Source data
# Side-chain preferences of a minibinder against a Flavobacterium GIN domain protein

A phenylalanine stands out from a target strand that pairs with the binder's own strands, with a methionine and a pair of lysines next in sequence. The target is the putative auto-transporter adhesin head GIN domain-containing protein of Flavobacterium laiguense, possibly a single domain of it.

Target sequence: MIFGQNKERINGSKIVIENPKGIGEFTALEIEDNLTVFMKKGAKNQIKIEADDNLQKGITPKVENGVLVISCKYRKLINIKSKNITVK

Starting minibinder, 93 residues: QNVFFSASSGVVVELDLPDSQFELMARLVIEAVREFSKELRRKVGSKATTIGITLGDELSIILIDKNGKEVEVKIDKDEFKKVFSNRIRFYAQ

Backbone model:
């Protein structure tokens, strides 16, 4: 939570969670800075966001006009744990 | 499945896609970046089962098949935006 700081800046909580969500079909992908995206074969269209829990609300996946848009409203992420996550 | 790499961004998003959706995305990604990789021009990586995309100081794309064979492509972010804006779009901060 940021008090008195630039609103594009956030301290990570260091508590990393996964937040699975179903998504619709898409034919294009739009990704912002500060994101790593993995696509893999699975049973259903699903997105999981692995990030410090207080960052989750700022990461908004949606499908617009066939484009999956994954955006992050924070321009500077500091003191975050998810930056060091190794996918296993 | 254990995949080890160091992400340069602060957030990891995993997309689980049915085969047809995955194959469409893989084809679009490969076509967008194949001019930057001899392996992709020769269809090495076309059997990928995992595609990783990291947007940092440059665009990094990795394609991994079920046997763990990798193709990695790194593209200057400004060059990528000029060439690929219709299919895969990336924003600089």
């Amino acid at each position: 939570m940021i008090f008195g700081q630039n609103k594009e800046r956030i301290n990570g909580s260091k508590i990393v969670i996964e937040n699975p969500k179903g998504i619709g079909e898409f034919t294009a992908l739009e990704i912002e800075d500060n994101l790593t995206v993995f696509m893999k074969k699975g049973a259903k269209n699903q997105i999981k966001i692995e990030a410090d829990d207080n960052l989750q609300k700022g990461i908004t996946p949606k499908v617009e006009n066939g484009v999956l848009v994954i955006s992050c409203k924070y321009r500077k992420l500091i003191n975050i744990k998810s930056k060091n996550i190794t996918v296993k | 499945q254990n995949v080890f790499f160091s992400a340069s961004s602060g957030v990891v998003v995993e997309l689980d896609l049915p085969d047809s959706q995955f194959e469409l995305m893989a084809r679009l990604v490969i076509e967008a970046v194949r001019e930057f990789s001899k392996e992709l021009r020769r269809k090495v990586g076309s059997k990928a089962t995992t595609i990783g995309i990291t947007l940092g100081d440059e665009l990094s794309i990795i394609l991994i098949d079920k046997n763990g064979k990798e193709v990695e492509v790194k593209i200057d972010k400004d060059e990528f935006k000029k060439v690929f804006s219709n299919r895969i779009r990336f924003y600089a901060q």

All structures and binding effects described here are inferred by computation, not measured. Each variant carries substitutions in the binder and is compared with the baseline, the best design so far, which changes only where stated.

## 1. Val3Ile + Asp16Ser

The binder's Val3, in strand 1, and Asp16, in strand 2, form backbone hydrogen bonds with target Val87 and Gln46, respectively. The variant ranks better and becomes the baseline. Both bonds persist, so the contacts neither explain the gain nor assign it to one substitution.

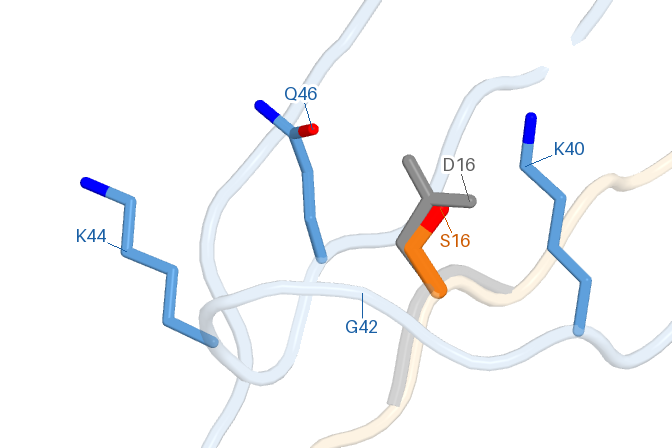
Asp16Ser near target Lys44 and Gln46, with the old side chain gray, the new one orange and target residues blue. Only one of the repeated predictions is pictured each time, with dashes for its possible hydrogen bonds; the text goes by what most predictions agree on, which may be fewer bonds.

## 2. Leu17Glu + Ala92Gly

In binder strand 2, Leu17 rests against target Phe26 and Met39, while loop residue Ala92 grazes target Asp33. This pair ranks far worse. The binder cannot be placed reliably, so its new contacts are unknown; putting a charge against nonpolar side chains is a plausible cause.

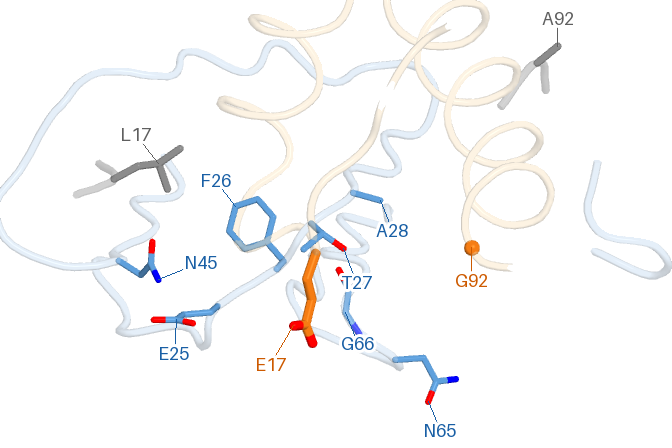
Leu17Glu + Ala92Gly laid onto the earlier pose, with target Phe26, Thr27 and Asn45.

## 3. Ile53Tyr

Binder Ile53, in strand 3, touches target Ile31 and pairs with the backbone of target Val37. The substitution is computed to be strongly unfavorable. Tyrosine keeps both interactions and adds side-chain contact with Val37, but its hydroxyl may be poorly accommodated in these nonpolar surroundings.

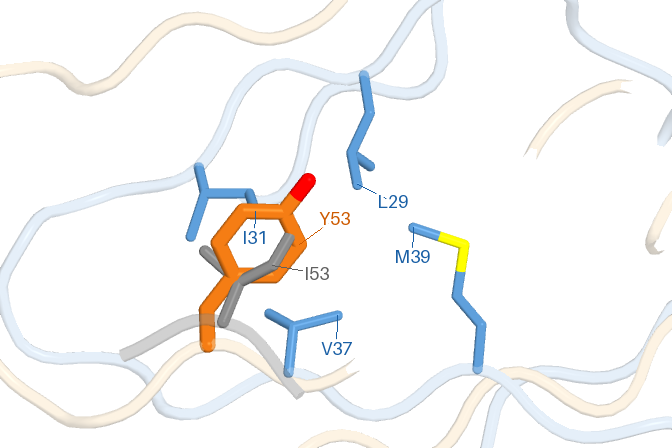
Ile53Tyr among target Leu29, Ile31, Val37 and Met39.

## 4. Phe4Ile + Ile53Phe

**TASK TO CARRY OUT:** Could the entries be output exactly as written, but without their images?

**PROBLEM SOLUTION:**
# Side-chain preferences of a minibinder against a Flavobacterium GIN domain protein

A phenylalanine stands out from a target strand that pairs with the binder's own strands, with a methionine and a pair of lysines next in sequence. The target is the putative auto-transporter adhesin head GIN domain-containing protein of Flavobacterium laiguense, possibly a single domain of it.

Target sequence: MIFGQNKERINGSKIVIENPKGIGEFTALEIEDNLTVFMKKGAKNQIKIEADDNLQKGITPKVENGVLVISCKYRKLINIKSKNITVK

Starting minibinder, 93 residues: QNVFFSASSGVVVELDLPDSQFELMARLVIEAVREFSKELRRKVGSKATTIGITLGDELSIILIDKNGKEVEVKIDKDEFKKVFSNRIRFYAQ

Backbone model:
């Protein structure tokens, strides 16, 4: 939570969670800075966001006009744990 | 499945896609970046089962098949935006 700081800046909580969500079909992908995206074969269209829990609300996946848009409203992420996550 | 790499961004998003959706995305990604990789021009990586995309100081794309064979492509972010804006779009901060 940021008090008195630039609103594009956030301290990570260091508590990393996964937040699975179903998504619709898409034919294009739009990704912002500060994101790593993995696509893999699975049973259903699903997105999981692995990030410090207080960052989750700022990461908004949606499908617009066939484009999956994954955006992050924070321009500077500091003191975050998810930056060091190794996918296993 | 254990995949080890160091992400340069602060957030990891995993997309689980049915085969047809995955194959469409893989084809679009490969076509967008194949001019930057001899392996992709020769269809090495076309059997990928995992595609990783990291947007940092440059665009990094990795394609991994079920046997763990990798193709990695790194593209200057400004060059990528000029060439690929219709299919895969990336924003600089």
């Amino acid at each position: 939570m940021i008090f008195g700081q630039n609103k594009e800046r956030i301290n990570g909580s260091k508590i990393v969670i996964e937040n699975p969500k179903g998504i619709g079909e898409f034919t294009a992908l739009e990704i912002e800075d500060n994101l790593t995206v993995f696509m893999k074969k699975g049973a259903k269209n699903q997105i999981k966001i692995e990030a410090d829990d207080n960052l989750q609300k700022g990461i908004t996946p949606k499908v617009e006009n066939g484009v999956l848009v994954i955006s992050c409203k924070y321009r500077k992420l500091i003191n975050i744990k998810s930056k060091n996550i190794t996918v296993k | 499945q254990n995949v080890f790499f160091s992400a340069s961004s602060g957030v990891v998003v995993e997309l689980d896609l049915p085969d047809s959706q995955f194959e469409l995305m893989a084809r679009l990604v490969i076509e967008a970046v194949r001019e930057f990789s001899k392996e992709l021009r020769r269809k090495v990586g076309s059997k990928a089962t995992t595609i990783g995309i990291t947007l940092g100081d440059e665009l990094s794309i990795i394609l991994i098949d079920k046997n763990g064979k990798e193709v990695e492509v790194k593209i200057d972010k400004d060059e990528f935006k000029k060439v690929f804006s219709n299919r895969i779009r990336f924003y600089a901060q």

All structures and binding effects described here are inferred by computation, not measured. Each variant carries substitutions in the binder and is compared with the baseline, the best design so far, which changes only where stated.

## 1. Val3Ile + Asp16Ser

The binder's Val3, in strand 1, and Asp16, in strand 2, form backbone hydrogen bonds with target Val87 and Gln46, respectively. The variant ranks better and becomes the baseline. Both bonds persist, so the contacts neither explain the gain nor assign it to one substitution.

Asp16Ser near target Lys44 and Gln46, with the old side chain gray, the new one orange and target residues blue. Only one of the repeated predictions is pictured each time, with dashes for its possible hydrogen bonds; the text goes by what most predictions agree on, which may be fewer bonds.

## 2. Leu17Glu + Ala92Gly

In binder strand 2, Leu17 rests against target Phe26 and Met39, while loop residue Ala92 grazes target Asp33. This pair ranks far worse. The binder cannot be placed reliably, so its new contacts are unknown; putting a charge against nonpolar side chains is a plausible cause.

Leu17Glu + Ala92Gly laid onto the earlier pose, with target Phe26, Thr27 and Asn45.

## 3. Ile53Tyr

Binder Ile53, in strand 3, touches target Ile31 and pairs with the backbone of target Val37. The substitution is computed to be strongly unfavorable. Tyrosine keeps both interactions and adds side-chain contact with Val37, but its hydroxyl may be poorly accommodated in these nonpolar surroundings.

Ile53Tyr among target Leu29, Ile31, Val37 and Met39.

## 4. Phe4Ile + Ile53Phe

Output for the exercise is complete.